— ABOUT THIS EXERCISE —
There is one span to output from the data below: the lines starting at the line with "F54→L with target V117." and ending at the line with "In the model, does". Output it exactly, ends included, nothing more.

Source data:
********
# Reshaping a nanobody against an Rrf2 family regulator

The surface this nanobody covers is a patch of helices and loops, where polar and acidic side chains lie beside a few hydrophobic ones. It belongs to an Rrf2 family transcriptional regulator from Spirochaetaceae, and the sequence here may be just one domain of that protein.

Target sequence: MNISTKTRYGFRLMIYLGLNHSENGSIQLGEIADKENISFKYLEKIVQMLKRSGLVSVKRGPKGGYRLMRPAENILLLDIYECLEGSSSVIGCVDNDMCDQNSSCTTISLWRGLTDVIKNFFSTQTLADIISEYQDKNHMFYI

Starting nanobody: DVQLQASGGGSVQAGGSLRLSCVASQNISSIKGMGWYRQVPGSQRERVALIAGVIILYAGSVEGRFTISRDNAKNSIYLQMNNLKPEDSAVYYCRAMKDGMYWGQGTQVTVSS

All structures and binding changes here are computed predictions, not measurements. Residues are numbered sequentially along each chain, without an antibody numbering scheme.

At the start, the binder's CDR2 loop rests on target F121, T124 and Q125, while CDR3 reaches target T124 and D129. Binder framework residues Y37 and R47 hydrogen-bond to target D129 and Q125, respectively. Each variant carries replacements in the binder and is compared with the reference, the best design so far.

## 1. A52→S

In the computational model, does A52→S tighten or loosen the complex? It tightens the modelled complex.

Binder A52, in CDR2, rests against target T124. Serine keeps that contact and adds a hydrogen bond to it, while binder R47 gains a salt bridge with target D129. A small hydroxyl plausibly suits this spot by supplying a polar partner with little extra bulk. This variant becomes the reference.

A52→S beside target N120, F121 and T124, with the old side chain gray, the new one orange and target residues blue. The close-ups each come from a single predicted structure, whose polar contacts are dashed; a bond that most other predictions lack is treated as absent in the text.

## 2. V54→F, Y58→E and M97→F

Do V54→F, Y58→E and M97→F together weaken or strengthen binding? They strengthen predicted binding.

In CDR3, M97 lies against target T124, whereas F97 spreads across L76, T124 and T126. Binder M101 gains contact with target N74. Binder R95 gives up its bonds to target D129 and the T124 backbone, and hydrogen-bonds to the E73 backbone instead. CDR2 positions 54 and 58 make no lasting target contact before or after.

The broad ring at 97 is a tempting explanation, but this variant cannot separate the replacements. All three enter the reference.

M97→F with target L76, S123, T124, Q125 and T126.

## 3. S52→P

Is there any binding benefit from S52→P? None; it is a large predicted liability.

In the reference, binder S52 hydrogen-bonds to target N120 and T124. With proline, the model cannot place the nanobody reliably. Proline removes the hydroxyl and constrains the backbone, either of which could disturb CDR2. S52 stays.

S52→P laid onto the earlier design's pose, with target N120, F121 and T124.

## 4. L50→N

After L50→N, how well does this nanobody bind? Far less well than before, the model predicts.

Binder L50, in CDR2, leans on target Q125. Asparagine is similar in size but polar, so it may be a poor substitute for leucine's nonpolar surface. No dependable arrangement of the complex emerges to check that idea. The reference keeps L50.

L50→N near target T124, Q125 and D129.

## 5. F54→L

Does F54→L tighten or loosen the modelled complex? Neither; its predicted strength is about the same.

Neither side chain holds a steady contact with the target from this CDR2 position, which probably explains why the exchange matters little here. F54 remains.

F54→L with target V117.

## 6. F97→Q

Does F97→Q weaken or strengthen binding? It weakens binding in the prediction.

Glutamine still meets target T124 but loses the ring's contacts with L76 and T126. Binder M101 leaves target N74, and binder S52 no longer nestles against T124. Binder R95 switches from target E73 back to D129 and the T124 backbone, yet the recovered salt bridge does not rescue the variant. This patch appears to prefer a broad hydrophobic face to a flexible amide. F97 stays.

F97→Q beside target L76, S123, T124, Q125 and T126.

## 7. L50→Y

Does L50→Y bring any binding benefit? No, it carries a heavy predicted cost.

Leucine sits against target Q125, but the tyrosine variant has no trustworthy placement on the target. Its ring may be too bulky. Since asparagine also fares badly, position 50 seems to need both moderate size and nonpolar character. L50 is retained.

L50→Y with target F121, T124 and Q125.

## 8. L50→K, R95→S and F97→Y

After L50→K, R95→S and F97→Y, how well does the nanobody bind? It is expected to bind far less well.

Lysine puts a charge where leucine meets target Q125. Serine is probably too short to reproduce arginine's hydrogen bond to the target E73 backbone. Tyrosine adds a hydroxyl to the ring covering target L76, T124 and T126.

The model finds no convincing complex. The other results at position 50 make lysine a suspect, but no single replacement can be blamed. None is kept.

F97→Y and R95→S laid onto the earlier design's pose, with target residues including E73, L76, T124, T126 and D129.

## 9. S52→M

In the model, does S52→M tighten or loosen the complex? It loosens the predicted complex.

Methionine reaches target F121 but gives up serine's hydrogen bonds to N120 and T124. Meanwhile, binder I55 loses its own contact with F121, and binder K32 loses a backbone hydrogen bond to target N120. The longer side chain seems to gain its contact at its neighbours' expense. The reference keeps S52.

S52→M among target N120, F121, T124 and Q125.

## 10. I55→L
********
— ANSWER BOX —
F54→L with target V117.

## 6. F97→Q

Does F97→Q weaken or strengthen binding? It weakens binding in the prediction.

Glutamine still meets target T124 but loses the ring's contacts with L76 and T126. Binder M101 leaves target N74, and binder S52 no longer nestles against T124. Binder R95 switches from target E73 back to D129 and the T124 backbone, yet the recovered salt bridge does not rescue the variant. This patch appears to prefer a broad hydrophobic face to a flexible amide. F97 stays.

F97→Q beside target L76, S123, T124, Q125 and T126.

## 7. L50→Y

Does L50→Y bring any binding benefit? No, it carries a heavy predicted cost.

Leucine sits against target Q125, but the tyrosine variant has no trustworthy placement on the target. Its ring may be too bulky. Since asparagine also fares badly, position 50 seems to need both moderate size and nonpolar character. L50 is retained.

L50→Y with target F121, T124 and Q125.

## 8. L50→K, R95→S and F97→Y

After L50→K, R95→S and F97→Y, how well does the nanobody bind? It is expected to bind far less well.

Lysine puts a charge where leucine meets target Q125. Serine is probably too short to reproduce arginine's hydrogen bond to the target E73 backbone. Tyrosine adds a hydroxyl to the ring covering target L76, T124 and T126.

The model finds no convincing complex. The other results at position 50 make lysine a suspect, but no single replacement can be blamed. None is kept.

F97→Y and R95→S laid onto the earlier design's pose, with target residues including E73, L76, T124, T126 and D129.

## 9. S52→M

In the model, does S52→M tighten or loosen the complex? It loosens the predicted complex.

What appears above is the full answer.